В доме было очень чисто. Антон знал чистоту, но другую. Накануне инспекций их заставляли скоблить полы и стены, ровнять кровати по натянутому шнурку. Но на следующий день - и до очередной инспекции - бардак, как правило, восстанавливался. В комнатах на стенах висели цветные картинки, на полу лежали коврики. В школе - в классах, в жилых помещениях - полы и стены были голыми. На стенах писали ругательства, рисовали мужские и женские половые органы.

"Это не фотографии", - констатировал Антон. "Мама сама рисовала", - сказала девчонка. Она поставила на стол кружку, принесла кувшин. Достала хлеб. "У нас вкусный, мы сами печем".

Молоко оказалось густой жирной белой водой, почему-то с запахом травы и мяса. Антон заел его превосходным хлебом, почувствовал себя сытым.

Было очень тихо. Антон наслаждался тишиной. В школе, на поле стоял сплошной ор. У Антона звенело в ушах. "Мне пора", - ему не хотелось уходить из опрятной сытной тишины в голодный ор, но перед сном проверка, если он опоздает, отправят чистить уборную или копать яму. "Не уходи, - попросила девчонка, - я покажу тебе книги". - "В другой раз, - пообещал Антон. - Когда не будет дома твоих уч… родителей?" - "Послезавтра. А у тебя нет родителей?" - "Конечно, нет, - ответил Антон. - Их ни у кого нет. Ты первая, кого я знаю".

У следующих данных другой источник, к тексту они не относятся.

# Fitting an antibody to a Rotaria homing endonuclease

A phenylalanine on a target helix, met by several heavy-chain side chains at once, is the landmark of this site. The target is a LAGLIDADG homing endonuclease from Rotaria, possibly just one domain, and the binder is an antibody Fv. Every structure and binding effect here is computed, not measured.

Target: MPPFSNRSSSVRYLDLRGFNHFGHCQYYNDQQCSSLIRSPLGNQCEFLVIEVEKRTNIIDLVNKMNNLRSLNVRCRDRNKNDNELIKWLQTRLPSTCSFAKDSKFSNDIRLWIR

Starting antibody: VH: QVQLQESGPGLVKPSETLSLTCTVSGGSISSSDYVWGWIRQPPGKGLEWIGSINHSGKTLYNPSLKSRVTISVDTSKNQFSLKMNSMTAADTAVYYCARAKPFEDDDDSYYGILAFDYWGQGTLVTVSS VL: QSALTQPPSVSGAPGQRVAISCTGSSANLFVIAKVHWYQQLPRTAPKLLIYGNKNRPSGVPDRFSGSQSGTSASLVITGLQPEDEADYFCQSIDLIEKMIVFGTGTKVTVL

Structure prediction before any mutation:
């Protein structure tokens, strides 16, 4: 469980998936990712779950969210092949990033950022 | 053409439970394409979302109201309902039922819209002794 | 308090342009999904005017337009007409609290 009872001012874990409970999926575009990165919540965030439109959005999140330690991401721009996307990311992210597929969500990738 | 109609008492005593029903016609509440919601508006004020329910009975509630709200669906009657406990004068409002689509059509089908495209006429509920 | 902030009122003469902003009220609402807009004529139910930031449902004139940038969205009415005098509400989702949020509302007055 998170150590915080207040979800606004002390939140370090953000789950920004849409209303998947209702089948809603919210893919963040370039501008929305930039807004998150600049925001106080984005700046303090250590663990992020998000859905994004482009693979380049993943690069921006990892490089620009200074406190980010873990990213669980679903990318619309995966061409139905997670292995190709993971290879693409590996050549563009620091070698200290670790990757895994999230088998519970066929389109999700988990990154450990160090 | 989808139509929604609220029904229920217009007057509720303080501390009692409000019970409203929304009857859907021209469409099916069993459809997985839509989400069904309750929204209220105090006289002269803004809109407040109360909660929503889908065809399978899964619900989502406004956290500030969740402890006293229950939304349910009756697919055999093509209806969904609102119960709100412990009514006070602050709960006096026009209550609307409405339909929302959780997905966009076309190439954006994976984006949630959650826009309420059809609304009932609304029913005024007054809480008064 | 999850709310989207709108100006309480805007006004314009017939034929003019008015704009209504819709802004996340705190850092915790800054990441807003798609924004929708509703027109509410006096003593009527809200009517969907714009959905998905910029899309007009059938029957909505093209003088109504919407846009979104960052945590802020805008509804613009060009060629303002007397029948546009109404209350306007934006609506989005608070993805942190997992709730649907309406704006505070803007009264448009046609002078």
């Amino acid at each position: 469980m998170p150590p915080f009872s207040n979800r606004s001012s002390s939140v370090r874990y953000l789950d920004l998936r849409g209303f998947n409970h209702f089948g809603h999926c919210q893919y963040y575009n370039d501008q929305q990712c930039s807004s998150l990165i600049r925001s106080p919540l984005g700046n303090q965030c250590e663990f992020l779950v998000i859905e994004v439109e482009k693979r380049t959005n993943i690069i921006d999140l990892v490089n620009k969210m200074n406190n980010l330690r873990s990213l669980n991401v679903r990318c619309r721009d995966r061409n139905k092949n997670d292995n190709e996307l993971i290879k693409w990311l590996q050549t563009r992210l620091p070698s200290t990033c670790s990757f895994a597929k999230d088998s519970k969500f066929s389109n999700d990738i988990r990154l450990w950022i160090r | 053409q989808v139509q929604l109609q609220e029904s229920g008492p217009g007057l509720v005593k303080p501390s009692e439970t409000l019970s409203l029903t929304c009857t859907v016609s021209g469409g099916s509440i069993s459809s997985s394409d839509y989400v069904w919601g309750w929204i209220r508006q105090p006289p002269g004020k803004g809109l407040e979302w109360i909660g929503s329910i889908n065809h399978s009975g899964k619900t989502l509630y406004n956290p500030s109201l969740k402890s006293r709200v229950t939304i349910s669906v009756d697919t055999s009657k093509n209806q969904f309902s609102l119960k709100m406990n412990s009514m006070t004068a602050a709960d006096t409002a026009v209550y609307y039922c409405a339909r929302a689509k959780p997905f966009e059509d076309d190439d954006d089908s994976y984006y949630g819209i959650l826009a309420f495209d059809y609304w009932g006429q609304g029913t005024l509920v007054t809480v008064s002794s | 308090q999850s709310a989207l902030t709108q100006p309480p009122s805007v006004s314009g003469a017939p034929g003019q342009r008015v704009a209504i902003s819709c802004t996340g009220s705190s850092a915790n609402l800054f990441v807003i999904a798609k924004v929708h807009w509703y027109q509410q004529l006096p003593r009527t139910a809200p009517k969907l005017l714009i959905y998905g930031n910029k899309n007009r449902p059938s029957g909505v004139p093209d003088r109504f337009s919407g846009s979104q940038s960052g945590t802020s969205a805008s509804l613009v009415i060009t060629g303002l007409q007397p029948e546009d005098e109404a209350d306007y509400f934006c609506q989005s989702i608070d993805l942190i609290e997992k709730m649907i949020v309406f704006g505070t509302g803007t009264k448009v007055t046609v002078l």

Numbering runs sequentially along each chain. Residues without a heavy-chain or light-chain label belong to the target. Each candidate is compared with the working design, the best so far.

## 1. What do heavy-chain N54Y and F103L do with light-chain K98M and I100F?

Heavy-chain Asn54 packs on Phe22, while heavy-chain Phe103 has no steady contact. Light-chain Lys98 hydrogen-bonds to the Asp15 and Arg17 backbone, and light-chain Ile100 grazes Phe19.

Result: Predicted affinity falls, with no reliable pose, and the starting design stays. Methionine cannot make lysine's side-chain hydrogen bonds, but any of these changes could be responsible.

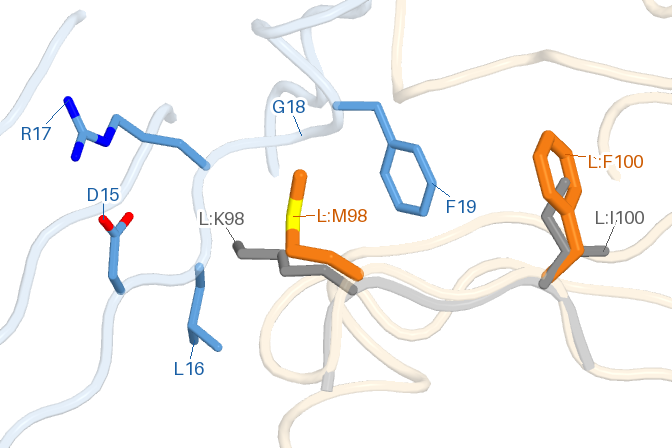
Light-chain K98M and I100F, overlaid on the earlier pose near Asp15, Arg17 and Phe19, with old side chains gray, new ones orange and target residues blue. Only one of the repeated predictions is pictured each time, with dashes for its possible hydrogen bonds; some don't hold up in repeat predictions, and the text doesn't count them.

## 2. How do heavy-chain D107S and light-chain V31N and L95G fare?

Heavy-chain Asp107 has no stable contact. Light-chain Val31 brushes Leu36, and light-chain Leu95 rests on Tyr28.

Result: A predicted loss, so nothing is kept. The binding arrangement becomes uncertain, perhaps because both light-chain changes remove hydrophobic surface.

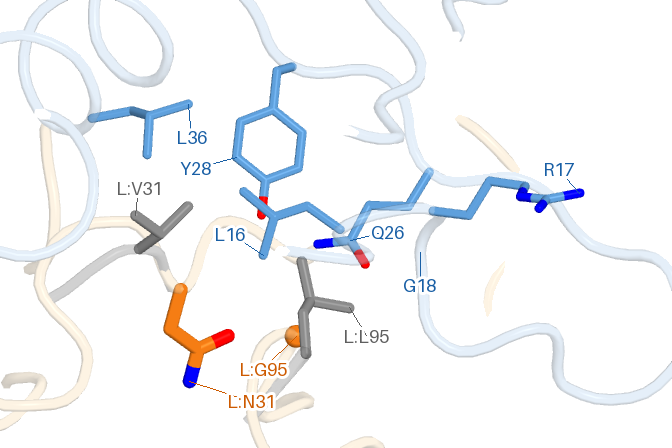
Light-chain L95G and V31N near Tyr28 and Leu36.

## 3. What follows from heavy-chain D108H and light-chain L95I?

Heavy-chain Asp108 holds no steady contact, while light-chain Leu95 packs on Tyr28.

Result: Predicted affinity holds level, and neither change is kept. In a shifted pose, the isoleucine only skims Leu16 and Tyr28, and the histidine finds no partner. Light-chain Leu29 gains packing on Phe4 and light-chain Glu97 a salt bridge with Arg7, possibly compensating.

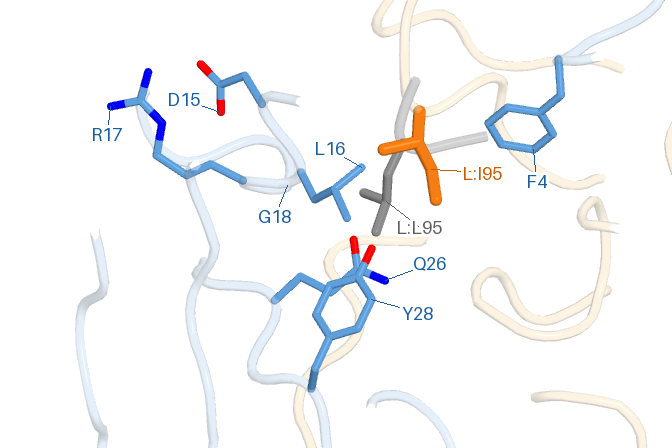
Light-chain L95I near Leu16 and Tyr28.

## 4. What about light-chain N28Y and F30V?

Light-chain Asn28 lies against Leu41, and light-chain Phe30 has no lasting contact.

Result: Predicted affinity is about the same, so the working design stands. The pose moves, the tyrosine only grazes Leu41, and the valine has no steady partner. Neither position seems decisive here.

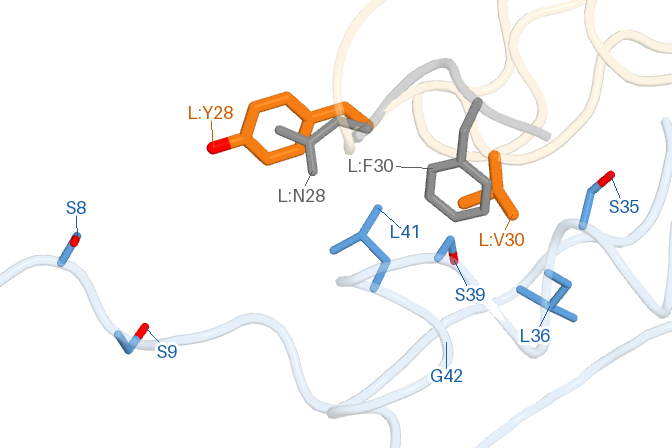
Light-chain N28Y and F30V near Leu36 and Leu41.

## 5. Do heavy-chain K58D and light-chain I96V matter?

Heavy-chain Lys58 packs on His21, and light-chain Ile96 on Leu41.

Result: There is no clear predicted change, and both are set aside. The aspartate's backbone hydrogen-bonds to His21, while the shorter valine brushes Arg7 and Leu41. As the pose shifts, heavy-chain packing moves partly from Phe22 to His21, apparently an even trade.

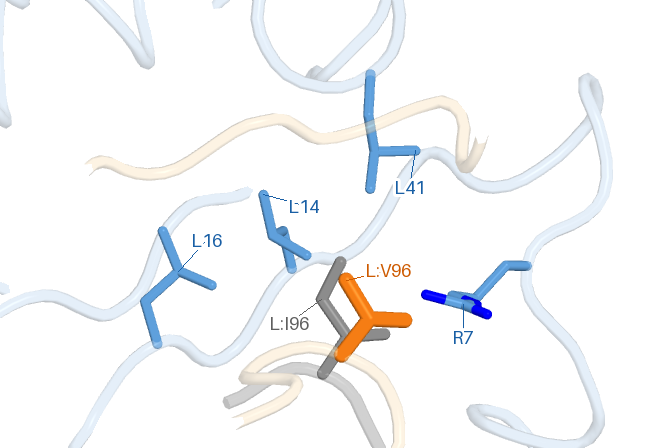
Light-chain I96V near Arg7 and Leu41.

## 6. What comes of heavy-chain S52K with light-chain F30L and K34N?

Через день он пришел опять. Принес в подарок собственного изготовления полиэтиленовую сумку. Девчонка обрадовалась, как будто он принес, по меньшей мере, золотой браслет. Она показала Антону книги, разноцветный, вертящийся на шарнире старинный мяч с непонятными надписями. "Это глобус, - похвасталась девчонка. - Земной шар. Папа принес из музея. Знаешь, какой он древний? Хочешь, покажу, где мы живем?" Ткнула пальцем. "EUROPE", - Антон хоть и не был силен в диалекте, разобрал, мысленно провел линию до ближайшего океанского берега. Не очень близко. Почему-то ему очень хотелось добраться до берега моря, уплыть и не возвращаться на берег. "Наверное, неведомые родители зачали меня на берегу", - думал он уже потом. Несколько раз в своей жизни Антон приближался к морю, но неведомая сила неизменно отшвыривала его на континент. Вероятно, Бог опасался, что он утонет в волнах, тогда как ему было назначено улечься в землю.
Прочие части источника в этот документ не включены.